I think that Jerry Brown would have been a better president than Bill Clinton was and would not have signed the Defense of Marriage Act (DOMA) as Clinton did (much to Hormel’s chagrin). He might have handled “Don’t Ask, Don’t Tell” better, too. Though I can’t see Britt having become Speaker of the House, as Pelosi did, as supervisor he put together coalitions and got things done, which Hormel does not mention. Nor does he mention that Britt would have been the first openly gay person elected to Congress (whoever won the Democratic primary was certain to win the general election for the district), a distinction like the one of being first openly gay U.S. ambassador that Hormel sought.
I found his candid recollections of the pains of the closet and guilt towards his wife compelling (as in Coming Out Twice), along with the candid recollections of growing up rich and making it through the vituperative fag-baiting campaign against his nomination to be ambassador.[2]with the support of only 58 senators, he was eventually a recess appointment, a disappointment in that he wanted to be the first openly gay ambassador nominee confirmed by the Senate. The parts about his life between Chicago and San Francisco seem more dutiful than enlightening.

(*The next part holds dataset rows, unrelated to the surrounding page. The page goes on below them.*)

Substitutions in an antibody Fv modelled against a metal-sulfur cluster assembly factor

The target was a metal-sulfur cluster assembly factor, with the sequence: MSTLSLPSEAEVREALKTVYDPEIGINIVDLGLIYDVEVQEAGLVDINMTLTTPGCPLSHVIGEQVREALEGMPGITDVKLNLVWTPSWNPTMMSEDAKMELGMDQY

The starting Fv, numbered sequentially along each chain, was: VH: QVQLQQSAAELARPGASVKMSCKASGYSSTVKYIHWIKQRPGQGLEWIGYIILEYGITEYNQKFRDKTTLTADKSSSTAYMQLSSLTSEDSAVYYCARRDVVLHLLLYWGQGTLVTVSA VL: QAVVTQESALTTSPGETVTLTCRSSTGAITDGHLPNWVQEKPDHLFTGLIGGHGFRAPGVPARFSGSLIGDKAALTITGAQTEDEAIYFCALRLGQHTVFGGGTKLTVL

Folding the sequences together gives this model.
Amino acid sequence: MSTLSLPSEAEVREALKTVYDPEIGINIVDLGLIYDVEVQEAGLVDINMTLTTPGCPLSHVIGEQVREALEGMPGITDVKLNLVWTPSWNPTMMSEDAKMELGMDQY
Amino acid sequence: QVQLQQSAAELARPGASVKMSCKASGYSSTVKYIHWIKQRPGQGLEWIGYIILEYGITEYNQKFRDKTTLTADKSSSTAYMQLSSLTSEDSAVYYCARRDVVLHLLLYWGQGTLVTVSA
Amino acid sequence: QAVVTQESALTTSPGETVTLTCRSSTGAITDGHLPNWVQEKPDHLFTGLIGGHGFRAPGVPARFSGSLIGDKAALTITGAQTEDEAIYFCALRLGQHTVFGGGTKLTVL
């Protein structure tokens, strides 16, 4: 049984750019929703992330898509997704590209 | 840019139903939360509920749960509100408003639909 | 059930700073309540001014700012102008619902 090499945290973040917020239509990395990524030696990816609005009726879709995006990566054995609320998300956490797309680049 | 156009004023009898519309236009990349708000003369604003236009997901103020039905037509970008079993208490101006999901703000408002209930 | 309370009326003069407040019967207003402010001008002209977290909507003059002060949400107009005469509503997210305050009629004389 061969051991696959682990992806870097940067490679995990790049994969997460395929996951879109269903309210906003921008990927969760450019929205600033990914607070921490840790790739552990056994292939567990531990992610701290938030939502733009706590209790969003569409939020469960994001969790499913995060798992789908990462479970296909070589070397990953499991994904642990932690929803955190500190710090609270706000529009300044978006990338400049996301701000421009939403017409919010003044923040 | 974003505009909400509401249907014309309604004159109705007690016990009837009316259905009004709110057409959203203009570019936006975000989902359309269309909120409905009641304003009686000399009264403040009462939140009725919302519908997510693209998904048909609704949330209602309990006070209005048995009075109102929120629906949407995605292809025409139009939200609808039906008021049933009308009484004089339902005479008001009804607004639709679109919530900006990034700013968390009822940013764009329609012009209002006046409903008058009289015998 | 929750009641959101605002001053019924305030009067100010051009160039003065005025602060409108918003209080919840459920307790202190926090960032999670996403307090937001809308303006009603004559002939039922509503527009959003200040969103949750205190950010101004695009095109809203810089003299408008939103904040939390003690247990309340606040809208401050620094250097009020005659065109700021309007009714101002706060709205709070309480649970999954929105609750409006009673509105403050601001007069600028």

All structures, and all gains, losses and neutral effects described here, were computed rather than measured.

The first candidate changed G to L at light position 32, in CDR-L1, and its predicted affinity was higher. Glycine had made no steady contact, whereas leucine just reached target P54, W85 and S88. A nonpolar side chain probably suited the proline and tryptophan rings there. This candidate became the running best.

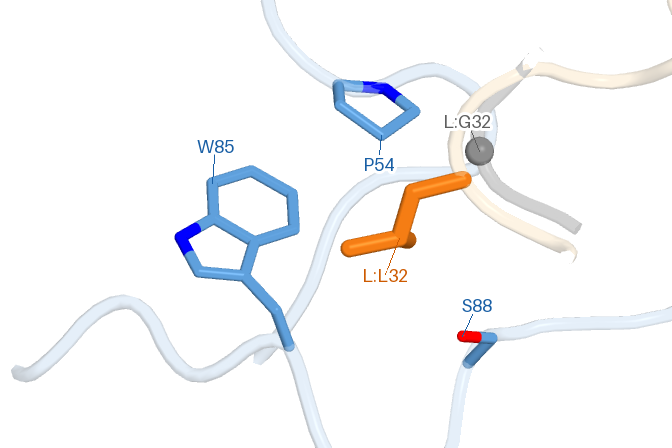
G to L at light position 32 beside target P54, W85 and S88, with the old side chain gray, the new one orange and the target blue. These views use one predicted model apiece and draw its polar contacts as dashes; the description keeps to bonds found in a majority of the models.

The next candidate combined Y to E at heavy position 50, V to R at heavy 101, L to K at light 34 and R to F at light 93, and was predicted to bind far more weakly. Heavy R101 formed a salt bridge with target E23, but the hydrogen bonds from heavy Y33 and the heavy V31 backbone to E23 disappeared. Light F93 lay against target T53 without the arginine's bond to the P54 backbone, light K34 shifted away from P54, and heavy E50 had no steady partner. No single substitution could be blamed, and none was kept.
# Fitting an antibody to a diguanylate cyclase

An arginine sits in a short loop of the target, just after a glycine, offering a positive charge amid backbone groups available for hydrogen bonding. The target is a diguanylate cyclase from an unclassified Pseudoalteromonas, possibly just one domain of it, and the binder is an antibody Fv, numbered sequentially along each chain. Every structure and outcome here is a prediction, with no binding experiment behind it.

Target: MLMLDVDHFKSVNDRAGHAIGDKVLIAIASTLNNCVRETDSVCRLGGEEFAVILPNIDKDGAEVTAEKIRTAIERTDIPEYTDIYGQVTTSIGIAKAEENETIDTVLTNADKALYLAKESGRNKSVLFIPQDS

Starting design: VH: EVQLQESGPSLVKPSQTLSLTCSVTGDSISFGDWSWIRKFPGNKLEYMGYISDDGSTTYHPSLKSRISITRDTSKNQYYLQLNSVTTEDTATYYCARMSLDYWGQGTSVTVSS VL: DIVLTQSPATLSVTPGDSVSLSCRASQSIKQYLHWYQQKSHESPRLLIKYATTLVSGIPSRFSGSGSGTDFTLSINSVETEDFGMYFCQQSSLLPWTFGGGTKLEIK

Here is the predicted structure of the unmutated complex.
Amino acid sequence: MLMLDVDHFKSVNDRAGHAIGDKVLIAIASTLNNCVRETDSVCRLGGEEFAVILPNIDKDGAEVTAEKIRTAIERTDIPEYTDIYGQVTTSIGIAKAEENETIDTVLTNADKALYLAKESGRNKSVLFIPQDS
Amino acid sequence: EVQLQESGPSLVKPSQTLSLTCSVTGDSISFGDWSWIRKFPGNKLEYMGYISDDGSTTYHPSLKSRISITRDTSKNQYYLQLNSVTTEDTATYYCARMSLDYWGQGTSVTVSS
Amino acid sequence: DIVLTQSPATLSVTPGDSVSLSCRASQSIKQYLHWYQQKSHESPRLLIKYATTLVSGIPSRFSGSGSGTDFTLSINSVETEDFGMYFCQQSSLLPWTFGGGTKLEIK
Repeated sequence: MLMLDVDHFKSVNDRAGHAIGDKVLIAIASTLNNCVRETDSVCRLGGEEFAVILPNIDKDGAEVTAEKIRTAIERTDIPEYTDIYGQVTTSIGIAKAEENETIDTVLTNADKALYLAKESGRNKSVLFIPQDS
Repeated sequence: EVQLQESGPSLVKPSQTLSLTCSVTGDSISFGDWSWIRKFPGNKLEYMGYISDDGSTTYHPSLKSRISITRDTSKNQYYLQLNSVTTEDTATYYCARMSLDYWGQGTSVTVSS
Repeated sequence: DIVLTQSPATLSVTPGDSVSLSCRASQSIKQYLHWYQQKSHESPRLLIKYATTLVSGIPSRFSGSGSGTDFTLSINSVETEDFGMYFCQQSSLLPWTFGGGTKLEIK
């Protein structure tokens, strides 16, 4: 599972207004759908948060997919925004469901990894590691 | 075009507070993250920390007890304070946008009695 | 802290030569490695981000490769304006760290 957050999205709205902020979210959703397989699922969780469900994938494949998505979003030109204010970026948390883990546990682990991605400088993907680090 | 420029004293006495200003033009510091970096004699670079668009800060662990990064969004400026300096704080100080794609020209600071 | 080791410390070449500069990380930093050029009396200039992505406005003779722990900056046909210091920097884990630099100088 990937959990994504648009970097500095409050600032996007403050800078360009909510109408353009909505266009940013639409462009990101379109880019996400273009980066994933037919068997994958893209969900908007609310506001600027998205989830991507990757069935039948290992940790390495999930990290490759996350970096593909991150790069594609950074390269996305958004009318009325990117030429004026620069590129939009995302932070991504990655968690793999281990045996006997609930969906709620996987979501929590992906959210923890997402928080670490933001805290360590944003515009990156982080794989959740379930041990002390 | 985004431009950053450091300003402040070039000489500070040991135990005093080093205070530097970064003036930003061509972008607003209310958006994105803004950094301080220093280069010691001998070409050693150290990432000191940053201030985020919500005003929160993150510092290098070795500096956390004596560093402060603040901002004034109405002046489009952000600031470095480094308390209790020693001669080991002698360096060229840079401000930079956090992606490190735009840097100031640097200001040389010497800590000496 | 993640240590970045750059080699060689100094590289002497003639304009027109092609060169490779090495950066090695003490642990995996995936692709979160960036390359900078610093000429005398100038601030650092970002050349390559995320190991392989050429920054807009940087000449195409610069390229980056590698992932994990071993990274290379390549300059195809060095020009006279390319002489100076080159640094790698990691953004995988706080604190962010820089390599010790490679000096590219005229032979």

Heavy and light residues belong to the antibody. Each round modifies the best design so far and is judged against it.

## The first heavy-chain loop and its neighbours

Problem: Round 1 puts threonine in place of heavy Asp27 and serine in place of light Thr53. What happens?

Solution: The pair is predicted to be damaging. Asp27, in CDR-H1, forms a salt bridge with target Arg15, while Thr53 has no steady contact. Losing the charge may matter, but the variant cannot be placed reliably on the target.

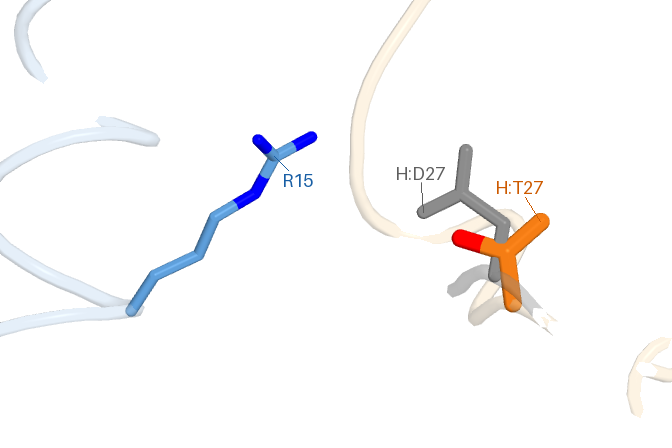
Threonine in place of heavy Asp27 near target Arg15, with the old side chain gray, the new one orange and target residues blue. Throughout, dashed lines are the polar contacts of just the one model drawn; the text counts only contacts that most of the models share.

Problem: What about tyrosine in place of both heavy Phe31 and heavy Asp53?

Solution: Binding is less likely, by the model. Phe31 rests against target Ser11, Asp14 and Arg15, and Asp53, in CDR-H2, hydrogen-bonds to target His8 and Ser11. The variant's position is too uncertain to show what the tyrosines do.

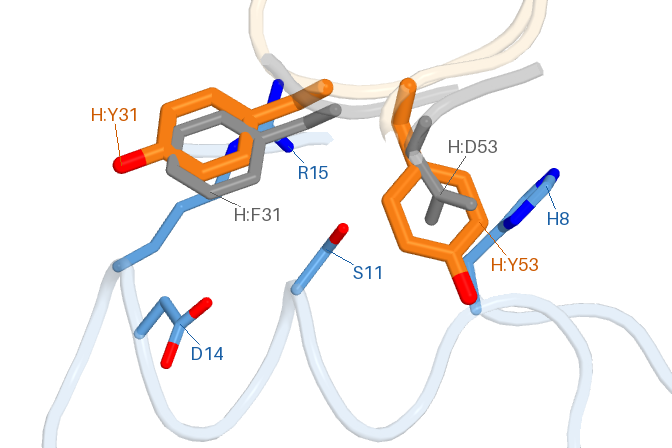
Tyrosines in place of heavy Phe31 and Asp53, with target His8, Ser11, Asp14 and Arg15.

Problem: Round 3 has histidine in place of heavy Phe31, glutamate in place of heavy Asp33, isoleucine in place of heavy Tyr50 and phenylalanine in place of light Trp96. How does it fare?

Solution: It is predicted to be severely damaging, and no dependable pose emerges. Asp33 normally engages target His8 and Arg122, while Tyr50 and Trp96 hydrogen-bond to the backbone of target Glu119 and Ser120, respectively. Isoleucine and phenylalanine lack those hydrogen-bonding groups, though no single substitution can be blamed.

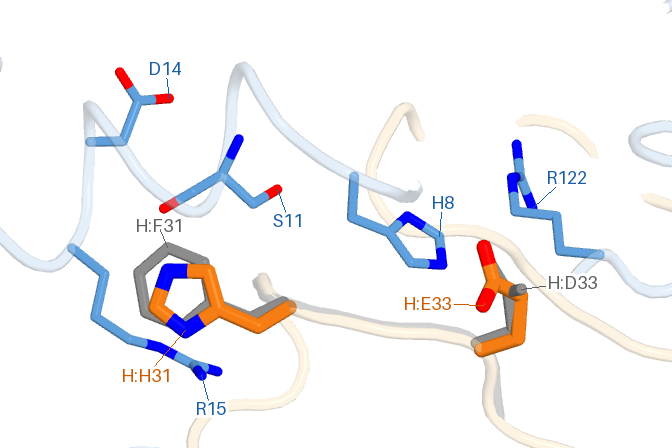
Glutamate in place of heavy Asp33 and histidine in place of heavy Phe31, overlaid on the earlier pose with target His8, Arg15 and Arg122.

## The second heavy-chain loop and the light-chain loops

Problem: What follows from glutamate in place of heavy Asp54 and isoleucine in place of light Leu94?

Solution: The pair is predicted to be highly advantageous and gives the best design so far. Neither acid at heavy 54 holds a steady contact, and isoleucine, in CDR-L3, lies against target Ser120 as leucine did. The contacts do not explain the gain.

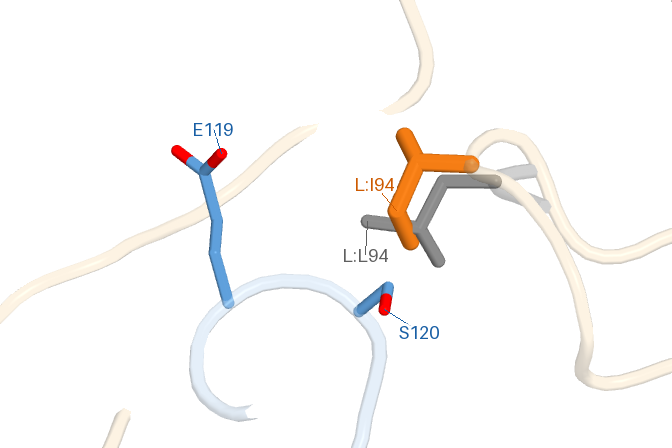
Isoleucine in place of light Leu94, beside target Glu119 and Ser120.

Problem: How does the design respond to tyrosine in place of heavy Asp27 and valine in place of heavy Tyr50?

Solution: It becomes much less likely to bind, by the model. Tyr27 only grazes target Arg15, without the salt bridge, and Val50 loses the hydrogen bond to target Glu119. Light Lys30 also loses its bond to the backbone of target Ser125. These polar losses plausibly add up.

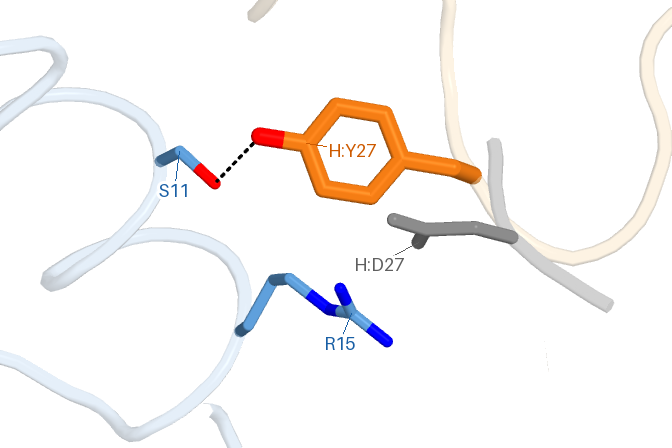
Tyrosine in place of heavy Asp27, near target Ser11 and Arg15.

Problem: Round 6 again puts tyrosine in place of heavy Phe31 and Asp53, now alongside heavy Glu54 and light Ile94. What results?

Hormel was an early financial supporter of the STOPAIDS, the Shanti Project, and the San Francisco AIDS Foundation in San Francisco, as well as the primary donor to the LGBT San Francisco Library center that was named for him, a cofounder of the national Human Rights Campaign, etc. He wed Swarthmore alumnus Michael Nguyen in 2006.
Though I enjoyed the conversational style of the book (co-written by Erin Martin) and certainly believe its emotional truth (especially about the stress of the closet and the stress of being demonized by Christofascists), there were a few factual matters I noticed were wrong:
- He lived in the one state where, as of 1962, sodomy was no longer a crime
- The riot and police-car burning [The White Night Riots] were after the verdict in the Dan White case, not following his assassination(/coup) of Mayor George Moscone and Supervisor Harvey Milk
- Ronald Reagan condemned Proposition 6 (the/a Briggs Initiative) before the weekend before the 1978 election (he was one of the faces with statements on the flyers I distributed during the month before the election
- GRID was never the primary designation of AIDS and quickly disappeared (along with “gay cancer,” which was in wider and longer use).